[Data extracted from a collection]
* * * *

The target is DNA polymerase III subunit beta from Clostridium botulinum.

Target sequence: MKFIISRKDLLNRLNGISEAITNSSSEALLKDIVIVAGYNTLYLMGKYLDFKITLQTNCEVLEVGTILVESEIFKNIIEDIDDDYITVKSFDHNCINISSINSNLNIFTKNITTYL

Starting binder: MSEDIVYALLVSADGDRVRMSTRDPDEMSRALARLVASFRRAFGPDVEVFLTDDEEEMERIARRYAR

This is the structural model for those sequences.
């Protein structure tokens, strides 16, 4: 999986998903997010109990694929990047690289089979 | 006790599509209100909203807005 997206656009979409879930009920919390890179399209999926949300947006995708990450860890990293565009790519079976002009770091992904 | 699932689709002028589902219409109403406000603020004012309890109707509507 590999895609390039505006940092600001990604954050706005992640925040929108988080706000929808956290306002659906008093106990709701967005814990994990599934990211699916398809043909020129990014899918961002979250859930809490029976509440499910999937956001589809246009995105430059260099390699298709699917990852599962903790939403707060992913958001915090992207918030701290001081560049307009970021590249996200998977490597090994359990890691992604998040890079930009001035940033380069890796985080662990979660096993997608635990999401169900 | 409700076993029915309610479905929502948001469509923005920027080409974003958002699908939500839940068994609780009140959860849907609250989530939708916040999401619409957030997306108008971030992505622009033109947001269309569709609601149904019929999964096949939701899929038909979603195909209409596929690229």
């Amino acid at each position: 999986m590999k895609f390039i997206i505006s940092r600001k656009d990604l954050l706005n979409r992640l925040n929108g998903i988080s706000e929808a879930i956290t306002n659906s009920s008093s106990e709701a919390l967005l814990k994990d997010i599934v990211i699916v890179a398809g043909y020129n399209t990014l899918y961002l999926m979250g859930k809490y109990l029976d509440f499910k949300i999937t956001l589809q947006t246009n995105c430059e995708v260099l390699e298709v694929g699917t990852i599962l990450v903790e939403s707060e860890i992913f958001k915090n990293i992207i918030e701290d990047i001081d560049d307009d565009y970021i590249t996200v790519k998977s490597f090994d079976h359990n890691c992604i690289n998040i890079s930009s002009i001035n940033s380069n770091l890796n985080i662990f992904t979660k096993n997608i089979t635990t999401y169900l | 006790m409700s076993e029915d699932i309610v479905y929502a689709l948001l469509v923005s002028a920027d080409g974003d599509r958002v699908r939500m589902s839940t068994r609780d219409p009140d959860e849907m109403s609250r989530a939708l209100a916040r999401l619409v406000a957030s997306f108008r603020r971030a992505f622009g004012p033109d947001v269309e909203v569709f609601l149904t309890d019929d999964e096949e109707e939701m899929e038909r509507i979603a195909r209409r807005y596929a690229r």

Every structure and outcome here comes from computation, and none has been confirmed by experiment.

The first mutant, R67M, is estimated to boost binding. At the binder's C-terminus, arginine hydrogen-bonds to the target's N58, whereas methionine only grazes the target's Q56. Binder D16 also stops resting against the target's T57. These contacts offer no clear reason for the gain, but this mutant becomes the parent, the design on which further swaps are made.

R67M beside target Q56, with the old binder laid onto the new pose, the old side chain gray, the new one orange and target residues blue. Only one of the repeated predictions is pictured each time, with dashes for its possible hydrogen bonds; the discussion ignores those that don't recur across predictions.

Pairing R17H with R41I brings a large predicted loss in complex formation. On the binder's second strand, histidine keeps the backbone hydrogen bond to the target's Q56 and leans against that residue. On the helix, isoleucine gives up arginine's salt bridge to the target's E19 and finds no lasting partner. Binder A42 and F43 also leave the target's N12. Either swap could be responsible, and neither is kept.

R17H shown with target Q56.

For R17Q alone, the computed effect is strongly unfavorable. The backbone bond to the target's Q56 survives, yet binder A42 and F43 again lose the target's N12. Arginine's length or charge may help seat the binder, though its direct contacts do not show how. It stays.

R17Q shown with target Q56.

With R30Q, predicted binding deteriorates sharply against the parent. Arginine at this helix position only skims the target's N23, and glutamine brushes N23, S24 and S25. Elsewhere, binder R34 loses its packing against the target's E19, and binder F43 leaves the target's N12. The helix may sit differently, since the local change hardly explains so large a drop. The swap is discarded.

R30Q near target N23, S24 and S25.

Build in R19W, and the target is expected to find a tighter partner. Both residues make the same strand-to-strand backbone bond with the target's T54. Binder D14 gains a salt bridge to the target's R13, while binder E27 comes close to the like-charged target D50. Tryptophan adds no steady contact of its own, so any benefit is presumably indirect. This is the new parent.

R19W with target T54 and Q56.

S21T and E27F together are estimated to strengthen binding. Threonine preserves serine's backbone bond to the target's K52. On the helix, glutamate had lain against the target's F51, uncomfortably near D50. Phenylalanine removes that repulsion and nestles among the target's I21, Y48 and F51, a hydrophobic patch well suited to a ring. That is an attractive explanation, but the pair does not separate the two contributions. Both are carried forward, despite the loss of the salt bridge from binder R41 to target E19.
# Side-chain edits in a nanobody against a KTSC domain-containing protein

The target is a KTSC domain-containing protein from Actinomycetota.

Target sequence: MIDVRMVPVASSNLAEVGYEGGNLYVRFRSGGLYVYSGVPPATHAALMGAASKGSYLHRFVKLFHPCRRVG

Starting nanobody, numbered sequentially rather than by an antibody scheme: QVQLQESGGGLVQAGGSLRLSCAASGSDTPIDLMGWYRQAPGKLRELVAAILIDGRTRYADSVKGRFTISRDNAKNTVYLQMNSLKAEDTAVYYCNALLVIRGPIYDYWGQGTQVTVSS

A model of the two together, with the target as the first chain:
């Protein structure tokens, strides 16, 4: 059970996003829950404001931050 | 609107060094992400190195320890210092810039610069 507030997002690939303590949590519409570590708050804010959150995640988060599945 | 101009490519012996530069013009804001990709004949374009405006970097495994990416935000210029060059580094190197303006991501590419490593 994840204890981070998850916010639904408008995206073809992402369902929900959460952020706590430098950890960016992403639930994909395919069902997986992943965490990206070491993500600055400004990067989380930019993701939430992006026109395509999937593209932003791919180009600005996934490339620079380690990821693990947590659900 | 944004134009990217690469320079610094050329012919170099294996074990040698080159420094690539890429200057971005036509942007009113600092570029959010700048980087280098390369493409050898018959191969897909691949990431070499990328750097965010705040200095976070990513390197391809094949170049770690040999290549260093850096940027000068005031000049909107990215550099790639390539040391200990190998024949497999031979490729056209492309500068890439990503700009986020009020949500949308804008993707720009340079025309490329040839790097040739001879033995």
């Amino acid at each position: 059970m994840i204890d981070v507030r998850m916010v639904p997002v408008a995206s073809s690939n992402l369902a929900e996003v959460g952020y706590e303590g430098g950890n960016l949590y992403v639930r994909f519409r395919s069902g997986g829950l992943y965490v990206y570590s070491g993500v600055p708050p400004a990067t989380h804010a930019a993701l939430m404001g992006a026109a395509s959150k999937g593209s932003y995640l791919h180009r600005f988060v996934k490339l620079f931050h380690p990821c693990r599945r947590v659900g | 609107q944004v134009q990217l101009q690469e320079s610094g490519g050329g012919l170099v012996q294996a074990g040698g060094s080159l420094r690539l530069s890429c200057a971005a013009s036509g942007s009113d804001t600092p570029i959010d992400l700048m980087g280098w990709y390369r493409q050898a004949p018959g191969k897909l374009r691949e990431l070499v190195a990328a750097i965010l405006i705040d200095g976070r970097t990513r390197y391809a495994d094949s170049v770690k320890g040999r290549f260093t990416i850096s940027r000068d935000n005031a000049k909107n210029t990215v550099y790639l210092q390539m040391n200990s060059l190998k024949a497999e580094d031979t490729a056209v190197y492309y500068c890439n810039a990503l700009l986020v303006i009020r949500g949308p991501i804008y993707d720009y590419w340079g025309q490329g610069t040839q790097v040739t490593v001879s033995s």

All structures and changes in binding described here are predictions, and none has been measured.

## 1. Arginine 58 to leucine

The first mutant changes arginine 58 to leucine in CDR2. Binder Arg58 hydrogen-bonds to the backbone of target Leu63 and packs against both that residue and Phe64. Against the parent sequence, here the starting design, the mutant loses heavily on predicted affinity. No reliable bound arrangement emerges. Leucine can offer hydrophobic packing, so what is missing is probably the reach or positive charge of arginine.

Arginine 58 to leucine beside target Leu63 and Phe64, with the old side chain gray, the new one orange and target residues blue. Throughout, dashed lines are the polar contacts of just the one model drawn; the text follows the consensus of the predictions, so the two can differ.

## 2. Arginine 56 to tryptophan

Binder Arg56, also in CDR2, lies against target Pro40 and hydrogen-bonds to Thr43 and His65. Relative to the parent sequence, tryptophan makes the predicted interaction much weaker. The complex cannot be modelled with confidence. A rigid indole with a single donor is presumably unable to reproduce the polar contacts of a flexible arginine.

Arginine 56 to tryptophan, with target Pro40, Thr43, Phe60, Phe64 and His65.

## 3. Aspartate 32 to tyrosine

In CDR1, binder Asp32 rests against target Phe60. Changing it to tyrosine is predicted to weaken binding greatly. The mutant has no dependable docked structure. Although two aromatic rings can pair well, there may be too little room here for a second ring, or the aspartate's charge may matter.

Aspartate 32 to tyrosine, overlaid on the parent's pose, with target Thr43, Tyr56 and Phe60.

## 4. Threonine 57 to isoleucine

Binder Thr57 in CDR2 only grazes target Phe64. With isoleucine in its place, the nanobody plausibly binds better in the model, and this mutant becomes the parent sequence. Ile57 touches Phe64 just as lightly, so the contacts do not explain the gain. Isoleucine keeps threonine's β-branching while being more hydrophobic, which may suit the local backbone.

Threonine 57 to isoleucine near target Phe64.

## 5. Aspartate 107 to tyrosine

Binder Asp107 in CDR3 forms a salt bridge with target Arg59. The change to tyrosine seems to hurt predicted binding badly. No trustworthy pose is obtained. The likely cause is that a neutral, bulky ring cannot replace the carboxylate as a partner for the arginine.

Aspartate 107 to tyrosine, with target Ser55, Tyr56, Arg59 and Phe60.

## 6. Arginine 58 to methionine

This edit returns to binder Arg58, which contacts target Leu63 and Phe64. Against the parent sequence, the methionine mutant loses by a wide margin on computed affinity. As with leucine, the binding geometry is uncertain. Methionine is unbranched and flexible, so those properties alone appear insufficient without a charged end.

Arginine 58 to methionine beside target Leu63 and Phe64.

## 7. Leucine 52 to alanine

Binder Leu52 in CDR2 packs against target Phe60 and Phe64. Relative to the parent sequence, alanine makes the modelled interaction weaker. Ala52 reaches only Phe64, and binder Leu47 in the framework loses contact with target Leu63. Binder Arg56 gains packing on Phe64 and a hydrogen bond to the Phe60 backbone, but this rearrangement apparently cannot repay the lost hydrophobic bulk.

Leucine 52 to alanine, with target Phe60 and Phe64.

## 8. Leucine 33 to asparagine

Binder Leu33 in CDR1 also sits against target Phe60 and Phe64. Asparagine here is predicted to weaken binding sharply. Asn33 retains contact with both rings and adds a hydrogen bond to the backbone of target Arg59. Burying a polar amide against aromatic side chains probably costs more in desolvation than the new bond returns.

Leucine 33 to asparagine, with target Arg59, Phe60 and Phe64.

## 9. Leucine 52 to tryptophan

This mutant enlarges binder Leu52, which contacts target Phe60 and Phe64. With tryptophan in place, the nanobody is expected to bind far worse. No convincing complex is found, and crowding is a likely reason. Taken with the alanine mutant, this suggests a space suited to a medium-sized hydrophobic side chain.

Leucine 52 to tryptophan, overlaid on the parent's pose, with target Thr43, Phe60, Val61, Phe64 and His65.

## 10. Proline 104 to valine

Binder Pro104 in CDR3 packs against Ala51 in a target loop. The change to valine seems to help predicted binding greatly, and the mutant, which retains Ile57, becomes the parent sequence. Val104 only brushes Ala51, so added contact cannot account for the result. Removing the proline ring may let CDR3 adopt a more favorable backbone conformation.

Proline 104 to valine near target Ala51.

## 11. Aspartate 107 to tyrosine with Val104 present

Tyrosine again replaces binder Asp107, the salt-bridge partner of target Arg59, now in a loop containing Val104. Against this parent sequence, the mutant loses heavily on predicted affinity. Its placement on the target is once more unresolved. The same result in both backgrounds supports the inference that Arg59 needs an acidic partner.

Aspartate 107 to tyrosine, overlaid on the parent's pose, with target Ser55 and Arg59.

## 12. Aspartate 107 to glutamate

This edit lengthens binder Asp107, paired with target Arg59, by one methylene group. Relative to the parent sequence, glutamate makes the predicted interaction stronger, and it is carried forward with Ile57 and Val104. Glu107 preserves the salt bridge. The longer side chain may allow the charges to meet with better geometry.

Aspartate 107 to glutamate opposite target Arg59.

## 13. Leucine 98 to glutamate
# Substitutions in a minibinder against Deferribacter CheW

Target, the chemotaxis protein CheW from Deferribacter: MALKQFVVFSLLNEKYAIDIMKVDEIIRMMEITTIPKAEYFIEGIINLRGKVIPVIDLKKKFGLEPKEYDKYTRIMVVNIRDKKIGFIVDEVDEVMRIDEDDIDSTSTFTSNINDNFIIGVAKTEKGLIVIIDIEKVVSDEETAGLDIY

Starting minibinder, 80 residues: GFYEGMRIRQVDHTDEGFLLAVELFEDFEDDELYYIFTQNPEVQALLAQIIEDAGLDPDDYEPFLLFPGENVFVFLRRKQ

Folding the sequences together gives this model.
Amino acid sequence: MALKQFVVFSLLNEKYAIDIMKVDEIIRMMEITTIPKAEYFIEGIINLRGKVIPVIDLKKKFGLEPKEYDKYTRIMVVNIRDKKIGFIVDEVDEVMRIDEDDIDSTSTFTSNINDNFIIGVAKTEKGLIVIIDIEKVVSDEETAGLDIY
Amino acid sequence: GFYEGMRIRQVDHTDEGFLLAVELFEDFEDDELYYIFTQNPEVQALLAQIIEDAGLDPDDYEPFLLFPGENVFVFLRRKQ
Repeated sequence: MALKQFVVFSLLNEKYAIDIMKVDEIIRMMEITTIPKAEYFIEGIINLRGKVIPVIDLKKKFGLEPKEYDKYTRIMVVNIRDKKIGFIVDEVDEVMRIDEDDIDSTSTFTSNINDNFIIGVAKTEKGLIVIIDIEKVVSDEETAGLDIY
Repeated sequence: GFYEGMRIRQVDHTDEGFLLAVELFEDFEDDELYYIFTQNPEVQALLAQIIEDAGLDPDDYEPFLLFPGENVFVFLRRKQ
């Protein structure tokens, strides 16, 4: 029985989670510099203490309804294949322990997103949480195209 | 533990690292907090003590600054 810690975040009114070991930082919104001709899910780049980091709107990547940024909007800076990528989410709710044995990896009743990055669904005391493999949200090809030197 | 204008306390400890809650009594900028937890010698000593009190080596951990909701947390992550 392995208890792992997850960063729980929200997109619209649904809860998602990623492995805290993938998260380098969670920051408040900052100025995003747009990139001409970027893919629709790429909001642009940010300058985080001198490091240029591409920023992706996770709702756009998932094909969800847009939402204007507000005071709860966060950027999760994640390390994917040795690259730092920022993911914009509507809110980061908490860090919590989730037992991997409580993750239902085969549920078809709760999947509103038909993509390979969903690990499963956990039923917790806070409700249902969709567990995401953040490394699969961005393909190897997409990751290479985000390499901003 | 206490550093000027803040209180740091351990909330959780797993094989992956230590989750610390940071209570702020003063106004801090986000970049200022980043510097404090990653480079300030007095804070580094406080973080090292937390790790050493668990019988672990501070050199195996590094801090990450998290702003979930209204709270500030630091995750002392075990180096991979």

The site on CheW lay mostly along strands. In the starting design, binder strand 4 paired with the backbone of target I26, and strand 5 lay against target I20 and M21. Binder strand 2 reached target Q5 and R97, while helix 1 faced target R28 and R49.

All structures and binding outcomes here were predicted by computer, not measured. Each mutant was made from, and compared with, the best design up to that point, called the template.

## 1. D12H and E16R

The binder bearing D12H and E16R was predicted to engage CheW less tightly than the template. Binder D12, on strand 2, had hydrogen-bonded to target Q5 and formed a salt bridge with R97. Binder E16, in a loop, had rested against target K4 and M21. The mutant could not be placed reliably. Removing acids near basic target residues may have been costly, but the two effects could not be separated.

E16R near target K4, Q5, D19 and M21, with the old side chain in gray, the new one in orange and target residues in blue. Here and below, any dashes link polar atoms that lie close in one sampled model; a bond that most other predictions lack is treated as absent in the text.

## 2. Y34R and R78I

* * * *

What you have to do → Find the lines above that include the string "structures" and copy them.

Result →
All structures and changes in binding described here are predictions, and none has been measured.
All structures and binding outcomes here were predicted by computer, not measured. Each mutant was made from, and compared with, the best design up to that point, called the template.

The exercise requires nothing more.